Loan approvals are increasing and investor impact is increasing

The number of loans approved for new residents in the September quarter totaled 83,846, an increase of 2% (1,606 loans) compared to the previous quarter, and an increase of 1.7% over the year.

Total value was $58.2 billion in the September quarter, up 4.7% ($2.6 billion).

The data also showed that the average loan size grew by $15,873 to $693,801 during the September quarter.

The increase in loans was led by New South Wales (4.9%), Victoria (2.4%) and the Australian Capital Territory (6.7%).

The value of new investment loans reached $39.8 billion in the September quarter. Photo: Getty


Meanwhile, 57,624 new investment loans were approved during the quarter, an increase of 13.6% (6,906 loans) compared to the previous quarter, and growth of 12.3% year-on-year.

The value of new investment loans reached $39.8 billion in the September quarter, up 17.6% ($6.0 billion).

The data also showed that the average loan size increased by $11,686 to $685,634 during the quarter.

Mr Moore said investors have been a major part of housing market activity in recent years and this will continue into 2025.

“What that means is that the share of loans currently going to investors is near or at record highs in some states,” he said.

“In South Australia and the Northern Territory it is at a record high, in Western Australia and Queensland it is slightly off, but not by much. New South Wales is at quite a high level and is the highest since 2017.

Particularly in Victoria, where there hasn’t been much investor activity and has been lower than other states, interest rates rose relatively sharply in the September quarter, he said.

An upturn in consumer confidence

As the year draws to a close, new research shows that consumer confidence is on the rise.

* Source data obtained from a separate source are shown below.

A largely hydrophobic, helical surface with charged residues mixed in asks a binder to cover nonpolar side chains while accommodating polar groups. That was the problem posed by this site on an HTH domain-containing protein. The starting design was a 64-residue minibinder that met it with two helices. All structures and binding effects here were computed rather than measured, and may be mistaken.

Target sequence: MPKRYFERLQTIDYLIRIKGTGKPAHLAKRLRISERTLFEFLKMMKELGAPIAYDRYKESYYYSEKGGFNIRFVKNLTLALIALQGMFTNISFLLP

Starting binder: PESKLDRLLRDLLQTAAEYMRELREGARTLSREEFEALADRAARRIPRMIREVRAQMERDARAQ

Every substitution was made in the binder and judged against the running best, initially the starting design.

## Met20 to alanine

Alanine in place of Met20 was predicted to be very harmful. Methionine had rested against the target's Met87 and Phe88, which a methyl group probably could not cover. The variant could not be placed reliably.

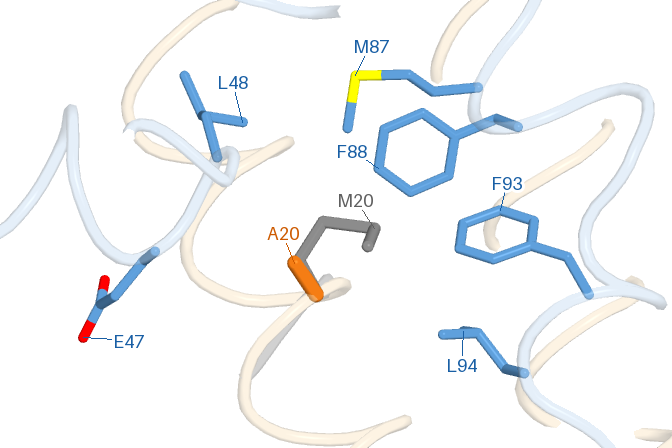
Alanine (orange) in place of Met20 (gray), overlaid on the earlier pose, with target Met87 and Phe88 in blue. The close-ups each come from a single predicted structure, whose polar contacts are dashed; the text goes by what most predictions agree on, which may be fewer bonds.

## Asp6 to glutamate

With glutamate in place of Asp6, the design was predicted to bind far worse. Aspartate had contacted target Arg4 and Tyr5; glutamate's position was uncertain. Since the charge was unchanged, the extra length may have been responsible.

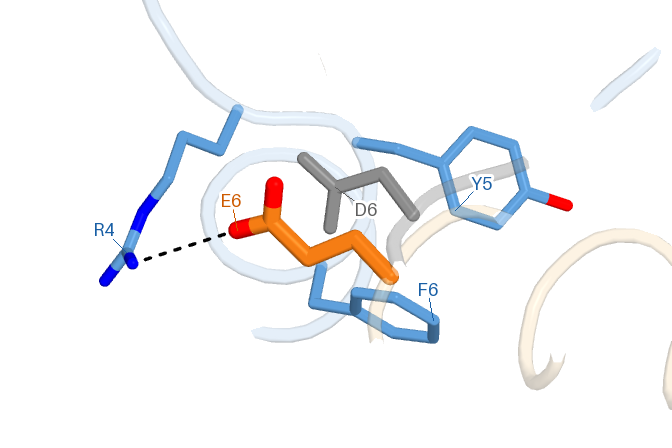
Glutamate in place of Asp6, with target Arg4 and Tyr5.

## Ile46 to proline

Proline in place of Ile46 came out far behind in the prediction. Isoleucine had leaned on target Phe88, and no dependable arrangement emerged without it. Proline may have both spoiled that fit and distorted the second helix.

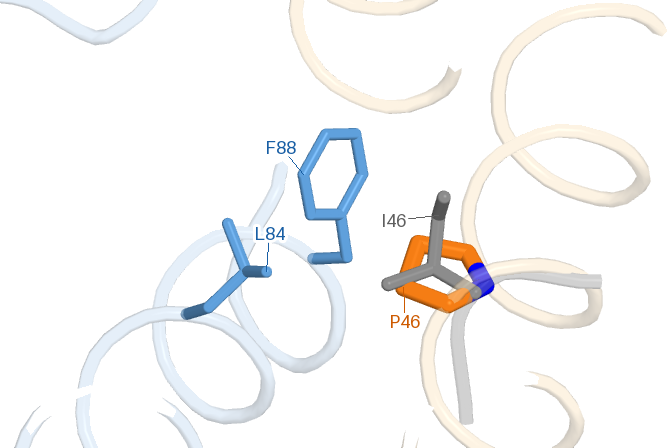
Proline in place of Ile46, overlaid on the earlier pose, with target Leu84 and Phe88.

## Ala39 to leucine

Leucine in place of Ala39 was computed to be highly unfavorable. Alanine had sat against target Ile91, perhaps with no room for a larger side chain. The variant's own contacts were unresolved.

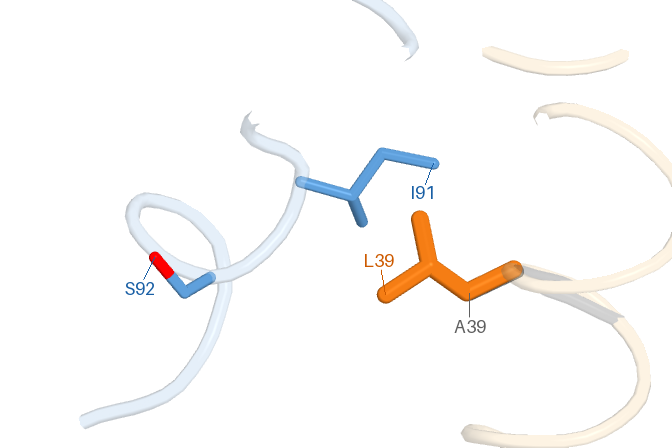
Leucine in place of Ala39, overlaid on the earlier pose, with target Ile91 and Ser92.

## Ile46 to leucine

The Westpac-Melbourne Institute’s Consumer Sentiment Index rose 12.8% to 103.8% in November, marking the first positive reading since early 2022.

A score above 100 means that there are more optimistic consumers than pessimistic consumers.

Consumer confidence has increased in recent months. Photo: Getty


The report noted that sentiment overall was still only marginally positive and not strongly optimistic.

“However, this move draws a clearer line under what had been a long period of consumer pessimism, when disposable incomes were hit hard by a combination of high inflation, high interest rates and rising tax payments,” the report said.

“Much of the improvement in sentiment in November comes from a significantly more confident assessment of the outlook for the economy.”

House price predictions for 2026

The three rate cuts in 2025 have already supported home prices, Moore says, and will continue to do so next year, although not as much if inflation had been further controlled.

While this year has seen a “resurgence in the market”, Mr Oliver agrees that 2026 is likely to bring continued strength in property price growth of around 8%.

“Price growth will remain strong, but I don’t see any further acceleration and there will be a boost from the housing shortage and the influx of first-time buyers, but that will be partly offset by fewer interest rate cuts than previously expected,” he said.

“And by the time we get to the second half of next year, there will be more discussion about when the first rate hike could come.”

This article first appeared on Mortgage Choice and is republished with permission.